The part below that opens with the line containing "Solution: Yes, the" and closes with the line containing "## Asparagine at 50" should be copied exactly, minus any pictures.

□ □ □ □ □ □ □

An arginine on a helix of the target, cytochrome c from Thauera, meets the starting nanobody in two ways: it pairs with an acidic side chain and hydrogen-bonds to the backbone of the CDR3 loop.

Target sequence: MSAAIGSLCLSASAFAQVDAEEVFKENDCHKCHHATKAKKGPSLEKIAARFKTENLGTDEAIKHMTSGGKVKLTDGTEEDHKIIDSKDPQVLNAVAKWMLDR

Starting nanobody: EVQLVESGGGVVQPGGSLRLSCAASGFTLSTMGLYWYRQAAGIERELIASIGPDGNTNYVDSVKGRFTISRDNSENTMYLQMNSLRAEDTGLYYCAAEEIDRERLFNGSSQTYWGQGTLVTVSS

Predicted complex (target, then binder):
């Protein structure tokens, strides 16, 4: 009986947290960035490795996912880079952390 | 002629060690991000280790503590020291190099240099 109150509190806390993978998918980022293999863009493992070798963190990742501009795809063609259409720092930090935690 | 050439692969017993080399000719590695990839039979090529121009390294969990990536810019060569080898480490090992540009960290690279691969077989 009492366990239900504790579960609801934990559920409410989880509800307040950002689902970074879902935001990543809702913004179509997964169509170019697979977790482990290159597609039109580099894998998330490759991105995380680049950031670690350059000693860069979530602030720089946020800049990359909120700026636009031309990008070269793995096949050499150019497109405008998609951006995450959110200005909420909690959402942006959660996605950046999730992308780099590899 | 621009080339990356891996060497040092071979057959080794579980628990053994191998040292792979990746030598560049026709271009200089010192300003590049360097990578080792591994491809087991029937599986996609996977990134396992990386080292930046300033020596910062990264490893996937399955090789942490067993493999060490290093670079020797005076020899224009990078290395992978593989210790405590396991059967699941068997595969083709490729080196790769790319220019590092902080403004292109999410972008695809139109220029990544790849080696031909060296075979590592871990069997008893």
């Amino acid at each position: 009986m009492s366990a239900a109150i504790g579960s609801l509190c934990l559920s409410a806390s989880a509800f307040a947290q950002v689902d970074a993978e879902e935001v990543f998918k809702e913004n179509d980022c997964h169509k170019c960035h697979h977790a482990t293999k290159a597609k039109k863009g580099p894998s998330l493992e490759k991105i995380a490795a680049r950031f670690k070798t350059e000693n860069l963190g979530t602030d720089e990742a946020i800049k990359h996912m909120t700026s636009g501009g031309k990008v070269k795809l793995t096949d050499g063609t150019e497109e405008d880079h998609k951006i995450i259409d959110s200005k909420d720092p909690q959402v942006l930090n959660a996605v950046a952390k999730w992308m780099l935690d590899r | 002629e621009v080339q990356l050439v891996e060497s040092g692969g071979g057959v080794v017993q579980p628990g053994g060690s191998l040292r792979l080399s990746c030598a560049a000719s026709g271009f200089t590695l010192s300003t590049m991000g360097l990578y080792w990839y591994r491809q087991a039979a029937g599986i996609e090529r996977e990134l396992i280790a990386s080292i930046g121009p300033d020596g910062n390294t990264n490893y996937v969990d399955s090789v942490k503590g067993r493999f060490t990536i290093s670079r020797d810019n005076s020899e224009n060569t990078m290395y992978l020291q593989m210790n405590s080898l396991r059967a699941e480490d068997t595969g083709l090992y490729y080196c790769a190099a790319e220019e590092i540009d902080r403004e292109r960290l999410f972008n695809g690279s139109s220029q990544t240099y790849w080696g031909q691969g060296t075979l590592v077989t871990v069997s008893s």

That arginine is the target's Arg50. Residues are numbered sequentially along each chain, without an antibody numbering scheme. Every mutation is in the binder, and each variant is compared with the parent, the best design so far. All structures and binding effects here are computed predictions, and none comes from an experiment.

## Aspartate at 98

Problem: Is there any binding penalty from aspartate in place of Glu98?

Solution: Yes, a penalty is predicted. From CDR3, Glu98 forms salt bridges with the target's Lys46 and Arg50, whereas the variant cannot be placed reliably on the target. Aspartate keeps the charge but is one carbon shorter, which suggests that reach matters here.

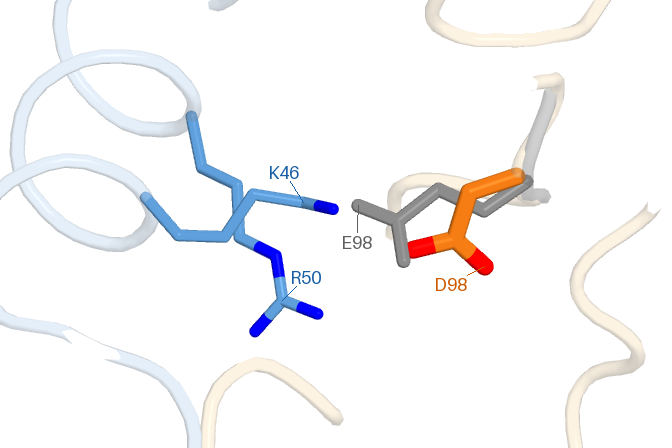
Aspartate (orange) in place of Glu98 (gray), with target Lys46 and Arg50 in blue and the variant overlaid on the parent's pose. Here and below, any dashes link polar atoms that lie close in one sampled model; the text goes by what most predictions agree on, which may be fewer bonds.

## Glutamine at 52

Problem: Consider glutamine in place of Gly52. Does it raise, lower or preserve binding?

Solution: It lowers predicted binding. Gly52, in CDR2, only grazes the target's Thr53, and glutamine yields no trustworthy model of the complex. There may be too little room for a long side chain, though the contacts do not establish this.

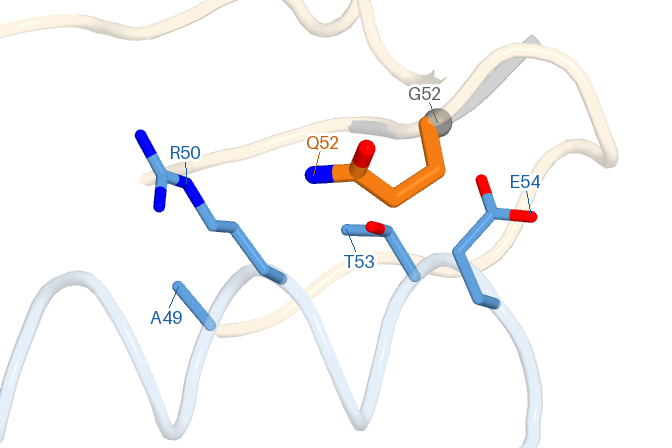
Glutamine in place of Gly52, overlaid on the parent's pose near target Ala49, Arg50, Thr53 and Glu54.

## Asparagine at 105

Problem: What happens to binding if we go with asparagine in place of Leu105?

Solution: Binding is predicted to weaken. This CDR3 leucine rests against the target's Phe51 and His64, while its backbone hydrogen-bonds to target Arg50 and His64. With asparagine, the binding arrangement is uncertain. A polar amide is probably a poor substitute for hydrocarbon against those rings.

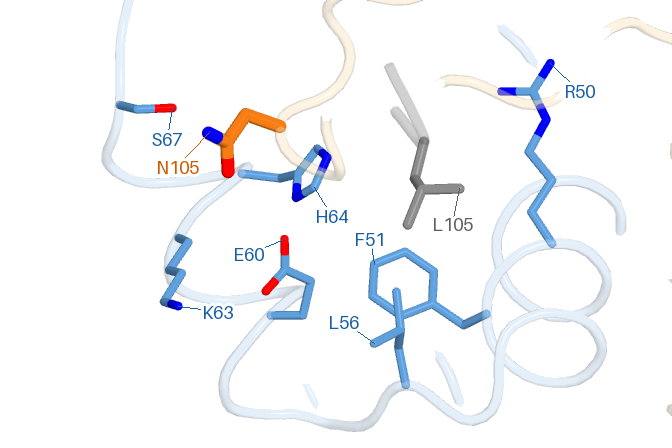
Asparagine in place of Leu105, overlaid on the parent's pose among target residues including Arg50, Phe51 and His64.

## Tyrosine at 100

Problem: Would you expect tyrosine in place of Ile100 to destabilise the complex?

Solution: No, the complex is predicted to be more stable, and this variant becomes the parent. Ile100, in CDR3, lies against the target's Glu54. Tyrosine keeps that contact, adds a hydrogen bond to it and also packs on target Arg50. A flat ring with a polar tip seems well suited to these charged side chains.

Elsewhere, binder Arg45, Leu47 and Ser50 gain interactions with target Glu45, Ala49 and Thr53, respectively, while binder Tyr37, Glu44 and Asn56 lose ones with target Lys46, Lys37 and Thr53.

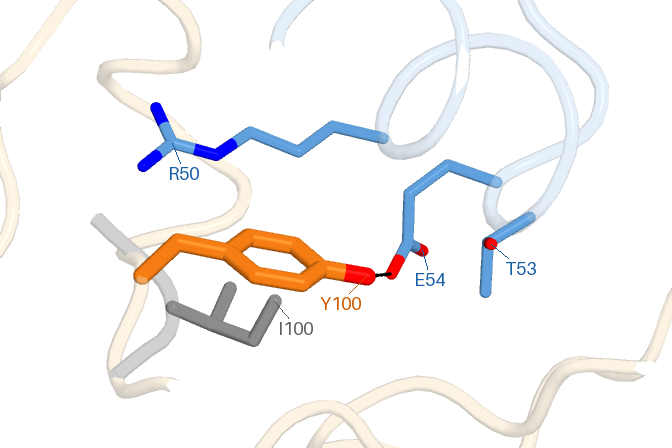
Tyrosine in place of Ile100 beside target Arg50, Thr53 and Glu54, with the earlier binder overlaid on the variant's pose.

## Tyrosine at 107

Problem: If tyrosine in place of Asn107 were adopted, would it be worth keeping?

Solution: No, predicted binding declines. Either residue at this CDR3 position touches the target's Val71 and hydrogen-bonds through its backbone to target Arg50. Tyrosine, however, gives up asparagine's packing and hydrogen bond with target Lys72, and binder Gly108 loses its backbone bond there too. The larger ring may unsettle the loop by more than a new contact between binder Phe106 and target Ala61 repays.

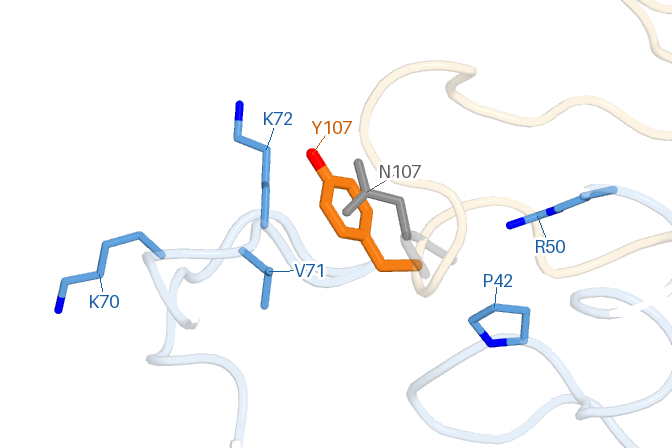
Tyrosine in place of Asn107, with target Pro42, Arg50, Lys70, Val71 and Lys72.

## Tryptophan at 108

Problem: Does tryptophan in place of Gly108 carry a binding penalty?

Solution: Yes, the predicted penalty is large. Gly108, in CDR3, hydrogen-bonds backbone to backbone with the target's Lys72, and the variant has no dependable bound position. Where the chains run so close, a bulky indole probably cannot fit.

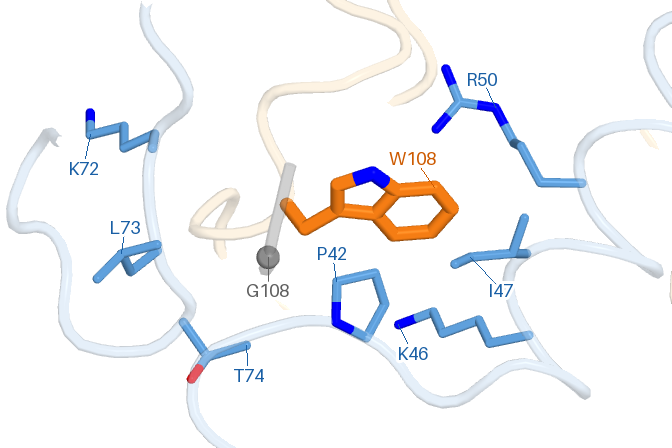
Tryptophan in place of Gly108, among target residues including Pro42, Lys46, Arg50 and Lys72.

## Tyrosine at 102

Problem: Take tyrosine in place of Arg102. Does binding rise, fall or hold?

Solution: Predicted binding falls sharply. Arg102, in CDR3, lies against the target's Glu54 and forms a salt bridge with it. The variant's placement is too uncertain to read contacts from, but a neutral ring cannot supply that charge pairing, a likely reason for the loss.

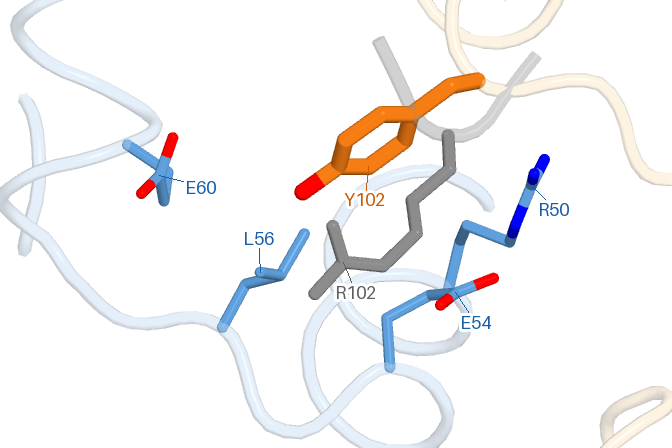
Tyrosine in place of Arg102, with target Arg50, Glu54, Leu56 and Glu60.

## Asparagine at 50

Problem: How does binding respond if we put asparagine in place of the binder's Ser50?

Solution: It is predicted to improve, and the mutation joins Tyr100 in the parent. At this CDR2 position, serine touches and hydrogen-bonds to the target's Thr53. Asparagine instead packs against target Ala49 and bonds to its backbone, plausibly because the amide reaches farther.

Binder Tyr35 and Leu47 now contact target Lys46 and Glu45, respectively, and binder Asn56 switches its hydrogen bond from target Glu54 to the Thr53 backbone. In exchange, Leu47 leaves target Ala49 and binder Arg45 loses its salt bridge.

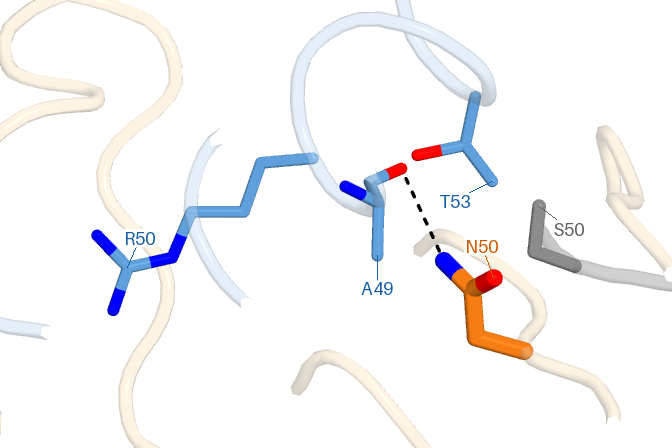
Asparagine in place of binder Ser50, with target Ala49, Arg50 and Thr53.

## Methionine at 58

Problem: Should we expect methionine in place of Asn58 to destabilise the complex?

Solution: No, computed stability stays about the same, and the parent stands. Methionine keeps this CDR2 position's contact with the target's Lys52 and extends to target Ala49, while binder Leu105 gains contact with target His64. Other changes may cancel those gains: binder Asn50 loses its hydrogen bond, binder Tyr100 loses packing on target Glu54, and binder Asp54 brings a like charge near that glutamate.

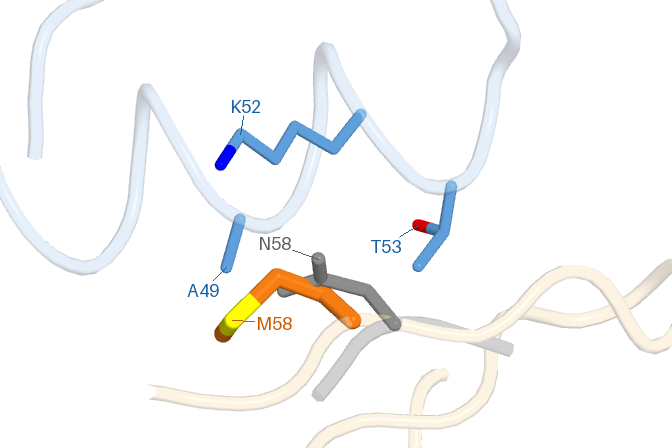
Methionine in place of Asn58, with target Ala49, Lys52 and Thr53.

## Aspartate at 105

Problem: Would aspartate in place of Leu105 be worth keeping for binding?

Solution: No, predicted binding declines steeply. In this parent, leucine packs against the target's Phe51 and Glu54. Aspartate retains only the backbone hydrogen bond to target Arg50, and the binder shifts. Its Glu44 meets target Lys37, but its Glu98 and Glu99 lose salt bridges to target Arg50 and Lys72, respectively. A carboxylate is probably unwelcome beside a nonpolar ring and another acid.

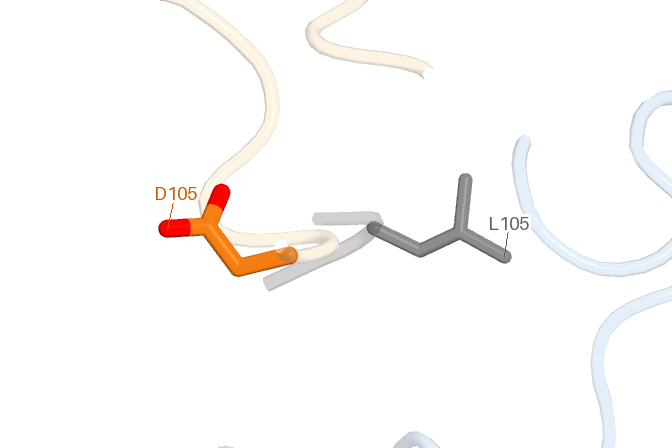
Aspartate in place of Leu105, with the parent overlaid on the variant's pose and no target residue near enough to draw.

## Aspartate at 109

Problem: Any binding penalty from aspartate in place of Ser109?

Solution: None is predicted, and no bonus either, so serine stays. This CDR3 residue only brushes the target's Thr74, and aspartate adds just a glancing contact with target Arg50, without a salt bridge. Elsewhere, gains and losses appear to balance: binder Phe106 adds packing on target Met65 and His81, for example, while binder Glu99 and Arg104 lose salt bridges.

□ □ □ □ □ □ □

# [Solution]
Solution: Yes, the predicted penalty is large. Gly108, in CDR3, hydrogen-bonds backbone to backbone with the target's Lys72, and the variant has no dependable bound position. Where the chains run so close, a bulky indole probably cannot fit.

Tryptophan in place of Gly108, among target residues including Pro42, Lys46, Arg50 and Lys72.

## Tyrosine at 102

Problem: Take tyrosine in place of Arg102. Does binding rise, fall or hold?

Solution: Predicted binding falls sharply. Arg102, in CDR3, lies against the target's Glu54 and forms a salt bridge with it. The variant's placement is too uncertain to read contacts from, but a neutral ring cannot supply that charge pairing, a likely reason for the loss.

Tyrosine in place of Arg102, with target Arg50, Glu54, Leu56 and Glu60.

## Asparagine at 50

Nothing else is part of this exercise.